#### PROVIDED RECORDS

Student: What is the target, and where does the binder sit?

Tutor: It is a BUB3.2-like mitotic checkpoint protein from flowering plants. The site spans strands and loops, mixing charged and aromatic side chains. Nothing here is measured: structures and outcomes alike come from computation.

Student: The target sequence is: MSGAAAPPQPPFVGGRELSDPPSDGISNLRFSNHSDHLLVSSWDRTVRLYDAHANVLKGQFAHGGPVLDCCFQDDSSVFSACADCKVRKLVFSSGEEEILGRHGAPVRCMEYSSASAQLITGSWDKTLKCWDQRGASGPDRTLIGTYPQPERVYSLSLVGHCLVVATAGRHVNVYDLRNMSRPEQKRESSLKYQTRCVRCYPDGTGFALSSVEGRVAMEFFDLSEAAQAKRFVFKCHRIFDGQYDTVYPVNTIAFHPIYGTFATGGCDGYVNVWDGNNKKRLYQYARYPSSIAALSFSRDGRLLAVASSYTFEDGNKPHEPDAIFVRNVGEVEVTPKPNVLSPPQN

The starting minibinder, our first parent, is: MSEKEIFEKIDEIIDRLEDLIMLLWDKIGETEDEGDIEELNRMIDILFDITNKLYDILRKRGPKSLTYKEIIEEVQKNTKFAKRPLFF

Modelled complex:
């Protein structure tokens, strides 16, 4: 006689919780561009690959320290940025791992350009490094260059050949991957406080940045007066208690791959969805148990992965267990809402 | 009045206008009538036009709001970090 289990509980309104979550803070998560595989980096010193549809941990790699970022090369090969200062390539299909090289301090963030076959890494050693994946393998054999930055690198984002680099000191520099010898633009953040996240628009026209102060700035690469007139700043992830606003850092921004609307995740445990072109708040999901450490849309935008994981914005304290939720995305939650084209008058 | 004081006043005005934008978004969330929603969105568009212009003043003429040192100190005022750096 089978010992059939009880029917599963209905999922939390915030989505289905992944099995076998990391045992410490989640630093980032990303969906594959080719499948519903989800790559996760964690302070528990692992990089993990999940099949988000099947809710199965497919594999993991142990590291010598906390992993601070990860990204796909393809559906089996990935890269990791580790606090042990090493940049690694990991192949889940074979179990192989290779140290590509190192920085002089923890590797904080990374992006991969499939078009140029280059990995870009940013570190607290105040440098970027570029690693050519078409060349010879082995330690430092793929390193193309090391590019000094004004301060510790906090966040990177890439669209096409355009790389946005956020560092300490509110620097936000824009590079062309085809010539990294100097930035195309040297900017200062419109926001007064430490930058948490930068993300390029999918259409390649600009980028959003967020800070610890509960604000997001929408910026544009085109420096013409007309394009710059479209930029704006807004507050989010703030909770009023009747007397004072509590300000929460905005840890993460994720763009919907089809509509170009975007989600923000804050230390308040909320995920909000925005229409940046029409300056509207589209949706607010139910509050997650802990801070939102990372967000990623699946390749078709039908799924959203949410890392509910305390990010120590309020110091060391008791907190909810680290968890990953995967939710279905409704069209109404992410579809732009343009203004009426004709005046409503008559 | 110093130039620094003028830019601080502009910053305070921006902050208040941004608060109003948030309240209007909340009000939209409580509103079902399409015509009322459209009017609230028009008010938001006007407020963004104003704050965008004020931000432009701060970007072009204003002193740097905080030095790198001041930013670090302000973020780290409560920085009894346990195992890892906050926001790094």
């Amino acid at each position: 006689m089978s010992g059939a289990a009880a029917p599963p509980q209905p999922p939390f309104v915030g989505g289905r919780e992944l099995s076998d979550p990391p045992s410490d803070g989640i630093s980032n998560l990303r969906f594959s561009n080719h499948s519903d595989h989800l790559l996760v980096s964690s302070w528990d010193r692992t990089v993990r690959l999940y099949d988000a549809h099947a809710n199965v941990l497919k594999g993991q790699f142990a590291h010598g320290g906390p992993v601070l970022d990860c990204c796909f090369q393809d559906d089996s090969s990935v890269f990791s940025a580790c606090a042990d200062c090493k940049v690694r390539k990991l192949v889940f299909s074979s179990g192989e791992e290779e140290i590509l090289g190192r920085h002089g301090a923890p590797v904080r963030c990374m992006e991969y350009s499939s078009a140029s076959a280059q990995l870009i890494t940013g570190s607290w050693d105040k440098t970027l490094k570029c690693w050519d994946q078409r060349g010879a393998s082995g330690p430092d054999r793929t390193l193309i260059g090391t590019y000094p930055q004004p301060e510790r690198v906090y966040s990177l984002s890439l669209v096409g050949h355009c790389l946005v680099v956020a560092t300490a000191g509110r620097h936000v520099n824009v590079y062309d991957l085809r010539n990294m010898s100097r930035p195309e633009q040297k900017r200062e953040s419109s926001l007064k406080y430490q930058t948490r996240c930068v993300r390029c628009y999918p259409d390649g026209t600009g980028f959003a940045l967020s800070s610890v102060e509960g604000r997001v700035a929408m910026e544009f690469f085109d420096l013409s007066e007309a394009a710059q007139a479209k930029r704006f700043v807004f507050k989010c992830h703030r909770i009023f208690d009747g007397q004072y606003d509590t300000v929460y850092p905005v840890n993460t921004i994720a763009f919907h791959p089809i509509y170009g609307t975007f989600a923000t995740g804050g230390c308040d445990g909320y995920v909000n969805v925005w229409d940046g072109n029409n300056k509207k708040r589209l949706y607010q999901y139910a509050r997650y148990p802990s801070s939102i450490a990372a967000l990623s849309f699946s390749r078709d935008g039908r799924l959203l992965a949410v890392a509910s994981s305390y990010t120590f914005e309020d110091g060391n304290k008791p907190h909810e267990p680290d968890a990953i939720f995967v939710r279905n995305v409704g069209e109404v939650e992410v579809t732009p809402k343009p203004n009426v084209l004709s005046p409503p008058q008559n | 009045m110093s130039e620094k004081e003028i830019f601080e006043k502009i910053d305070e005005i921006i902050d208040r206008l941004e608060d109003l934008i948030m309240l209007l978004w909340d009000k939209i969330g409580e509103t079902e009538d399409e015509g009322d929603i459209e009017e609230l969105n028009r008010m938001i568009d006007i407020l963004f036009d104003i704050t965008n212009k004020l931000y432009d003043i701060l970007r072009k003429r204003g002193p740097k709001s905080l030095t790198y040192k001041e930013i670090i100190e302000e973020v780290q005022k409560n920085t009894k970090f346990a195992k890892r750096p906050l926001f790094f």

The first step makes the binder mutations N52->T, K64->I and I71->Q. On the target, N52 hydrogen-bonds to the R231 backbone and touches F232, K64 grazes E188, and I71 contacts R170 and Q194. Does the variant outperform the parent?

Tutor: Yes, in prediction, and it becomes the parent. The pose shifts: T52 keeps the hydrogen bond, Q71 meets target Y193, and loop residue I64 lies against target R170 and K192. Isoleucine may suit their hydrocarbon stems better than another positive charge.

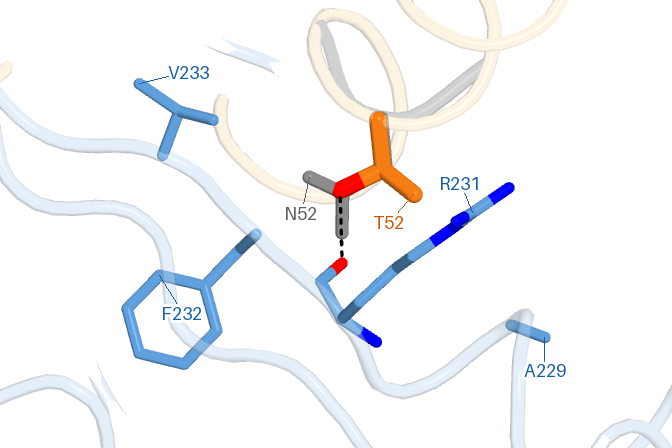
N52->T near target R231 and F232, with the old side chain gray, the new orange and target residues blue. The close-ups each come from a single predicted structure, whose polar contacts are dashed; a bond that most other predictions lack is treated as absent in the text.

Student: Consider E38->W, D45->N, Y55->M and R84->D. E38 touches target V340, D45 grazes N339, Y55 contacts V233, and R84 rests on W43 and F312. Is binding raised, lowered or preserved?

########

WHAT YOU SHOULD DO
Where an entry holds a picture, drop it and transcribe everything else exactly.

RESULT
Student: What is the target, and where does the binder sit?

Tutor: It is a BUB3.2-like mitotic checkpoint protein from flowering plants. The site spans strands and loops, mixing charged and aromatic side chains. Nothing here is measured: structures and outcomes alike come from computation.

Student: The target sequence is: MSGAAAPPQPPFVGGRELSDPPSDGISNLRFSNHSDHLLVSSWDRTVRLYDAHANVLKGQFAHGGPVLDCCFQDDSSVFSACADCKVRKLVFSSGEEEILGRHGAPVRCMEYSSASAQLITGSWDKTLKCWDQRGASGPDRTLIGTYPQPERVYSLSLVGHCLVVATAGRHVNVYDLRNMSRPEQKRESSLKYQTRCVRCYPDGTGFALSSVEGRVAMEFFDLSEAAQAKRFVFKCHRIFDGQYDTVYPVNTIAFHPIYGTFATGGCDGYVNVWDGNNKKRLYQYARYPSSIAALSFSRDGRLLAVASSYTFEDGNKPHEPDAIFVRNVGEVEVTPKPNVLSPPQN

The starting minibinder, our first parent, is: MSEKEIFEKIDEIIDRLEDLIMLLWDKIGETEDEGDIEELNRMIDILFDITNKLYDILRKRGPKSLTYKEIIEEVQKNTKFAKRPLFF

Modelled complex:
């Protein structure tokens, strides 16, 4: 006689919780561009690959320290940025791992350009490094260059050949991957406080940045007066208690791959969805148990992965267990809402 | 009045206008009538036009709001970090 289990509980309104979550803070998560595989980096010193549809941990790699970022090369090969200062390539299909090289301090963030076959890494050693994946393998054999930055690198984002680099000191520099010898633009953040996240628009026209102060700035690469007139700043992830606003850092921004609307995740445990072109708040999901450490849309935008994981914005304290939720995305939650084209008058 | 004081006043005005934008978004969330929603969105568009212009003043003429040192100190005022750096 089978010992059939009880029917599963209905999922939390915030989505289905992944099995076998990391045992410490989640630093980032990303969906594959080719499948519903989800790559996760964690302070528990692992990089993990999940099949988000099947809710199965497919594999993991142990590291010598906390992993601070990860990204796909393809559906089996990935890269990791580790606090042990090493940049690694990991192949889940074979179990192989290779140290590509190192920085002089923890590797904080990374992006991969499939078009140029280059990995870009940013570190607290105040440098970027570029690693050519078409060349010879082995330690430092793929390193193309090391590019000094004004301060510790906090966040990177890439669209096409355009790389946005956020560092300490509110620097936000824009590079062309085809010539990294100097930035195309040297900017200062419109926001007064430490930058948490930068993300390029999918259409390649600009980028959003967020800070610890509960604000997001929408910026544009085109420096013409007309394009710059479209930029704006807004507050989010703030909770009023009747007397004072509590300000929460905005840890993460994720763009919907089809509509170009975007989600923000804050230390308040909320995920909000925005229409940046029409300056509207589209949706607010139910509050997650802990801070939102990372967000990623699946390749078709039908799924959203949410890392509910305390990010120590309020110091060391008791907190909810680290968890990953995967939710279905409704069209109404992410579809732009343009203004009426004709005046409503008559 | 110093130039620094003028830019601080502009910053305070921006902050208040941004608060109003948030309240209007909340009000939209409580509103079902399409015509009322459209009017609230028009008010938001006007407020963004104003704050965008004020931000432009701060970007072009204003002193740097905080030095790198001041930013670090302000973020780290409560920085009894346990195992890892906050926001790094």
């Amino acid at each position: 006689m089978s010992g059939a289990a009880a029917p599963p509980q209905p999922p939390f309104v915030g989505g289905r919780e992944l099995s076998d979550p990391p045992s410490d803070g989640i630093s980032n998560l990303r969906f594959s561009n080719h499948s519903d595989h989800l790559l996760v980096s964690s302070w528990d010193r692992t990089v993990r690959l999940y099949d988000a549809h099947a809710n199965v941990l497919k594999g993991q790699f142990a590291h010598g320290g906390p992993v601070l970022d990860c990204c796909f090369q393809d559906d089996s090969s990935v890269f990791s940025a580790c606090a042990d200062c090493k940049v690694r390539k990991l192949v889940f299909s074979s179990g192989e791992e290779e140290i590509l090289g190192r920085h002089g301090a923890p590797v904080r963030c990374m992006e991969y350009s499939s078009a140029s076959a280059q990995l870009i890494t940013g570190s607290w050693d105040k440098t970027l490094k570029c690693w050519d994946q078409r060349g010879a393998s082995g330690p430092d054999r793929t390193l193309i260059g090391t590019y000094p930055q004004p301060e510790r690198v906090y966040s990177l984002s890439l669209v096409g050949h355009c790389l946005v680099v956020a560092t300490a000191g509110r620097h936000v520099n824009v590079y062309d991957l085809r010539n990294m010898s100097r930035p195309e633009q040297k900017r200062e953040s419109s926001l007064k406080y430490q930058t948490r996240c930068v993300r390029c628009y999918p259409d390649g026209t600009g980028f959003a940045l967020s800070s610890v102060e509960g604000r997001v700035a929408m910026e544009f690469f085109d420096l013409s007066e007309a394009a710059q007139a479209k930029r704006f700043v807004f507050k989010c992830h703030r909770i009023f208690d009747g007397q004072y606003d509590t300000v929460y850092p905005v840890n993460t921004i994720a763009f919907h791959p089809i509509y170009g609307t975007f989600a923000t995740g804050g230390c308040d445990g909320y995920v909000n969805v925005w229409d940046g072109n029409n300056k509207k708040r589209l949706y607010q999901y139910a509050r997650y148990p802990s801070s939102i450490a990372a967000l990623s849309f699946s390749r078709d935008g039908r799924l959203l992965a949410v890392a509910s994981s305390y990010t120590f914005e309020d110091g060391n304290k008791p907190h909810e267990p680290d968890a990953i939720f995967v939710r279905n995305v409704g069209e109404v939650e992410v579809t732009p809402k343009p203004n009426v084209l004709s005046p409503p008058q008559n | 009045m110093s130039e620094k004081e003028i830019f601080e006043k502009i910053d305070e005005i921006i902050d208040r206008l941004e608060d109003l934008i948030m309240l209007l978004w909340d009000k939209i969330g409580e509103t079902e009538d399409e015509g009322d929603i459209e009017e609230l969105n028009r008010m938001i568009d006007i407020l963004f036009d104003i704050t965008n212009k004020l931000y432009d003043i701060l970007r072009k003429r204003g002193p740097k709001s905080l030095t790198y040192k001041e930013i670090i100190e302000e973020v780290q005022k409560n920085t009894k970090f346990a195992k890892r750096p906050l926001f790094f």

The first step makes the binder mutations N52->T, K64->I and I71->Q. On the target, N52 hydrogen-bonds to the R231 backbone and touches F232, K64 grazes E188, and I71 contacts R170 and Q194. Does the variant outperform the parent?

Tutor: Yes, in prediction, and it becomes the parent. The pose shifts: T52 keeps the hydrogen bond, Q71 meets target Y193, and loop residue I64 lies against target R170 and K192. Isoleucine may suit their hydrocarbon stems better than another positive charge.

N52->T near target R231 and F232, with the old side chain gray, the new orange and target residues blue. The close-ups each come from a single predicted structure, whose polar contacts are dashed; a bond that most other predictions lack is treated as absent in the text.

Student: Consider E38->W, D45->N, Y55->M and R84->D. E38 touches target V340, D45 grazes N339, Y55 contacts V233, and R84 rests on W43 and F312. Is binding raised, lowered or preserved?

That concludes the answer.